The Ministry of Education has released the 2019 KCPE results.
The results were announced on Monday by Education Cabinet Secretary George Magoha at the KNEC headquarters, where education stakeholders had gathered.
Magoha held a meeting with President Uhuru Kenyatta at State House, where he debriefed him before the release.
The CS said the top candidate had 440 marks, followed by three other candidates who tied in the second position with 439 marks.
The top candidate was announced as Master Andy Micheal Muchiri from Thogoto.
Flavian Onyango, June Cheptoo and Sign Micheal tied in second place.
Magoha said the number of candidates who scored 400 and above marks had however dropped from over 11,000 to 9,770.
Individual candidates’ results can also be accessed by sending an SMS containing the candidate’s Index Number followed by KCPE to 20076.
Last year, 50 per cent of the candidates scored over 200 marks, with two tying at the top scooping 453 marks each.
Some 1,088,986 candidates sat for the exam compared to last year’s 1,052,364. The exam started on October 29 and was completed on October 31.
The candidates were examined in seven subjects tested in nine papers in some 27,827 examination centres.
Three examiners lost their lives during the examination period. A total of 181,016 personnel were involved in managing the exams.
The marking of the examination was concluded on Friday and was done by 6,440 examiners for English composition and Kiswahili Insha papers.
Teacher Service Commission CEO Nancy Macharia said the examination process was largely credible.

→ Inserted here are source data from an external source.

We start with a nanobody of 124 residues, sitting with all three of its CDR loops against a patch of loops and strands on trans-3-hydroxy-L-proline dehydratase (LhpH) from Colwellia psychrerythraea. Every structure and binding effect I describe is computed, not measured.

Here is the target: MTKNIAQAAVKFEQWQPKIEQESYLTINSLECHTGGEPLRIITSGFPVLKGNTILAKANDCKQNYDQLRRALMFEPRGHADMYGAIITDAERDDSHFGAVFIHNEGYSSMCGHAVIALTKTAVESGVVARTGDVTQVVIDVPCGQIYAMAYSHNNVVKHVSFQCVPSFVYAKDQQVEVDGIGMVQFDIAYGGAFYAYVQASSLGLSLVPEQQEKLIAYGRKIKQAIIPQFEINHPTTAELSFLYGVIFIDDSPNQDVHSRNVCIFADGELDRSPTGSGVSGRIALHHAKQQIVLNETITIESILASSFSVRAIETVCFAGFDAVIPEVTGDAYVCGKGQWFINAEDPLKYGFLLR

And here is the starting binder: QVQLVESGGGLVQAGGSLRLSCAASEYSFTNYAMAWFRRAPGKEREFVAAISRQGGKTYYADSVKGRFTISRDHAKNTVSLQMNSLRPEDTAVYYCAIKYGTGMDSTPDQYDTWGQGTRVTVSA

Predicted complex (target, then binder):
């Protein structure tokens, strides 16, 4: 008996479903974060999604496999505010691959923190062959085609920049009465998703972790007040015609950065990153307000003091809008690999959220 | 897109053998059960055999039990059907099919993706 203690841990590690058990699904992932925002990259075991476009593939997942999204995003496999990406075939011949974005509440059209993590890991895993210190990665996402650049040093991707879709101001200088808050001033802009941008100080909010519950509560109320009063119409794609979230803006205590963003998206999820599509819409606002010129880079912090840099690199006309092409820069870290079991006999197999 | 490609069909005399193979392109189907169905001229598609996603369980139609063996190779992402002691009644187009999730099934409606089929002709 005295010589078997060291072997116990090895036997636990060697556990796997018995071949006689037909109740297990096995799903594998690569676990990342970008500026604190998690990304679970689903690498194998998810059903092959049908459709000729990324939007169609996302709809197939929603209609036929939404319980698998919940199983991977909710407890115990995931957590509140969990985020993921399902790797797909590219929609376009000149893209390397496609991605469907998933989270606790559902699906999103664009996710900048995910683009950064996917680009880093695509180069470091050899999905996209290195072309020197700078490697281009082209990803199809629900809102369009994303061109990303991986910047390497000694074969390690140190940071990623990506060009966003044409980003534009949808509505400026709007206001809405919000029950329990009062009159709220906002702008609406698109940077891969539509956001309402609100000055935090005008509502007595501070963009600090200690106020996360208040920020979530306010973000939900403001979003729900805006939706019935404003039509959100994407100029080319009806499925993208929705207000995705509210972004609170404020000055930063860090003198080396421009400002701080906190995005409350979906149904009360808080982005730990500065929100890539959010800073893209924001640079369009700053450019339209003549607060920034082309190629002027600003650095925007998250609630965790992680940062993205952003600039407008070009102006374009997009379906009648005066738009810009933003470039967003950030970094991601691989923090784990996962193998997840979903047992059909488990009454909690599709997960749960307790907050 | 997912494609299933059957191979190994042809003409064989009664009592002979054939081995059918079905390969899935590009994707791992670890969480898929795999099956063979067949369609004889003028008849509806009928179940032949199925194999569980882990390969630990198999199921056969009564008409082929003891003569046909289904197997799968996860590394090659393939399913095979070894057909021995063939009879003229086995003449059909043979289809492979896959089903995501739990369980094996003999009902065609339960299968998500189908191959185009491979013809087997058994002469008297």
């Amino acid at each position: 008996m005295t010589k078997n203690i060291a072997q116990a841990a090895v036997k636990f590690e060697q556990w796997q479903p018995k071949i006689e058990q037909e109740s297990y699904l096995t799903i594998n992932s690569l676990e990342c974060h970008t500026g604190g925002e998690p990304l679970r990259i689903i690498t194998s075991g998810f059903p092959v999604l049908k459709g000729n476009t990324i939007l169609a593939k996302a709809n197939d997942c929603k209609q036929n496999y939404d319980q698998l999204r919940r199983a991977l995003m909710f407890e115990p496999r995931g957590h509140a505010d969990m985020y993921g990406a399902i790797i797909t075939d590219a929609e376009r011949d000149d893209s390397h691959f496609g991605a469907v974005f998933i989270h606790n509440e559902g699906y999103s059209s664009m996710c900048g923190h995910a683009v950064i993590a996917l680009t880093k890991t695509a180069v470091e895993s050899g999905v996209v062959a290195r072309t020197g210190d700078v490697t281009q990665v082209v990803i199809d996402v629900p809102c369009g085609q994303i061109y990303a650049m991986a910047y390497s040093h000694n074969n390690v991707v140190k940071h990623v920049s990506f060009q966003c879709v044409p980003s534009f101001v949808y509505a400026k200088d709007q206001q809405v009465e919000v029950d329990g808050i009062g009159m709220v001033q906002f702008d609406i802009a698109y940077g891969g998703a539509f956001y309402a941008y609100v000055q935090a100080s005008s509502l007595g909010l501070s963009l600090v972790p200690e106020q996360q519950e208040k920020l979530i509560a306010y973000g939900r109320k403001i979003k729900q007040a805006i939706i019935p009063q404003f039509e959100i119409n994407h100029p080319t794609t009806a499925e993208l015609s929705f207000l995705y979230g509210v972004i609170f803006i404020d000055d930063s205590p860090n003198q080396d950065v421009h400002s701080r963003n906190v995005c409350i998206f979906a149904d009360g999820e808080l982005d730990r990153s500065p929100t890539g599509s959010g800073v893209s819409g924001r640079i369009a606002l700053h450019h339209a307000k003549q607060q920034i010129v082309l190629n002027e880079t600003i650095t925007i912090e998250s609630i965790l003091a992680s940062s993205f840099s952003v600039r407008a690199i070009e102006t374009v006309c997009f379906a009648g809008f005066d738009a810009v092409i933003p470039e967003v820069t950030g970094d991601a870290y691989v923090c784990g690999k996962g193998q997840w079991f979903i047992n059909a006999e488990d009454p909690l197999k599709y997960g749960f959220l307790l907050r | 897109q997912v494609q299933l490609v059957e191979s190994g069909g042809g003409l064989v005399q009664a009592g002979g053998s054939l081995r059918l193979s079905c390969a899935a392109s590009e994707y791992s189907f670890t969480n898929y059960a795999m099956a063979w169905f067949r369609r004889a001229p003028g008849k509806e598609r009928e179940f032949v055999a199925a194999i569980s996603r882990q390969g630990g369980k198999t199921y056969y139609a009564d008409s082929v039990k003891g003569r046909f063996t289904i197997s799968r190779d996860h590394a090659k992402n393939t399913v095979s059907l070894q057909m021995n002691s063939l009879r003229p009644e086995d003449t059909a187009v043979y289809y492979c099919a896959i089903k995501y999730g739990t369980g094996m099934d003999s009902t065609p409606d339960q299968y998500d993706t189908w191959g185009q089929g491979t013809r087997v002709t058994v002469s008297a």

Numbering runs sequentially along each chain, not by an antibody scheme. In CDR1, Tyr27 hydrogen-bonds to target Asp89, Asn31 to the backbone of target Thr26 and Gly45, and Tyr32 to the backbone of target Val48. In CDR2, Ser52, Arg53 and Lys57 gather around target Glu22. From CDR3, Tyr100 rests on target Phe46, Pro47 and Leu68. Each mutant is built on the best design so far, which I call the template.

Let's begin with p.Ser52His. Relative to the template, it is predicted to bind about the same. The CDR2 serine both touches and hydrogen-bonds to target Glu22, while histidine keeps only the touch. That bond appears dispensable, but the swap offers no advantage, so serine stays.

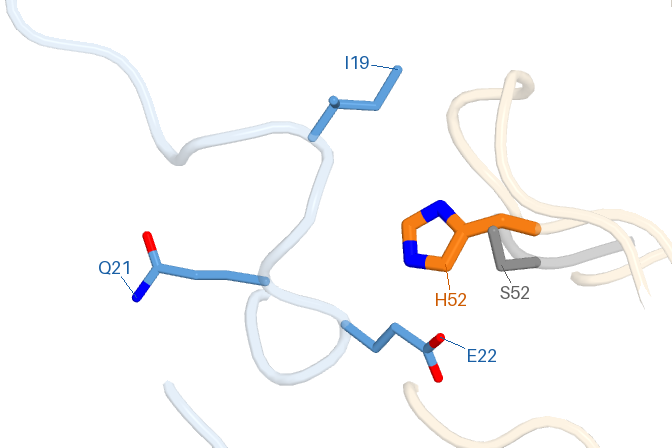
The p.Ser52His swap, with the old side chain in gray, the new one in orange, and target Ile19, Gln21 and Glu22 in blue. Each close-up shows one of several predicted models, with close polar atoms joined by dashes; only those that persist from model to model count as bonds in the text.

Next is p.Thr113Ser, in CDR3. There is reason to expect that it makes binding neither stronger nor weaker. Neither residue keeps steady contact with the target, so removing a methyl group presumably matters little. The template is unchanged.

She however said there were isolated cases in which students and examiners were arrested engaging in cheating and other exam malpractices.
As a result she said 56 teachers are under investigations.
Amid efforts to tame malpractice, Magoha banned all non-academic events in schools during third term.
He warned candidates and teachers from engaging in activities that might amount to examination malpractice.
The was a reinforcement of orders put in place by former Education CS Fred Matiang’i to curb cheating in 2016.
Matiang’i then issued an order banning candidates from proceeding to mid-term breaks and barred the traditional practice of prayer days that were conducted weeks before the examination.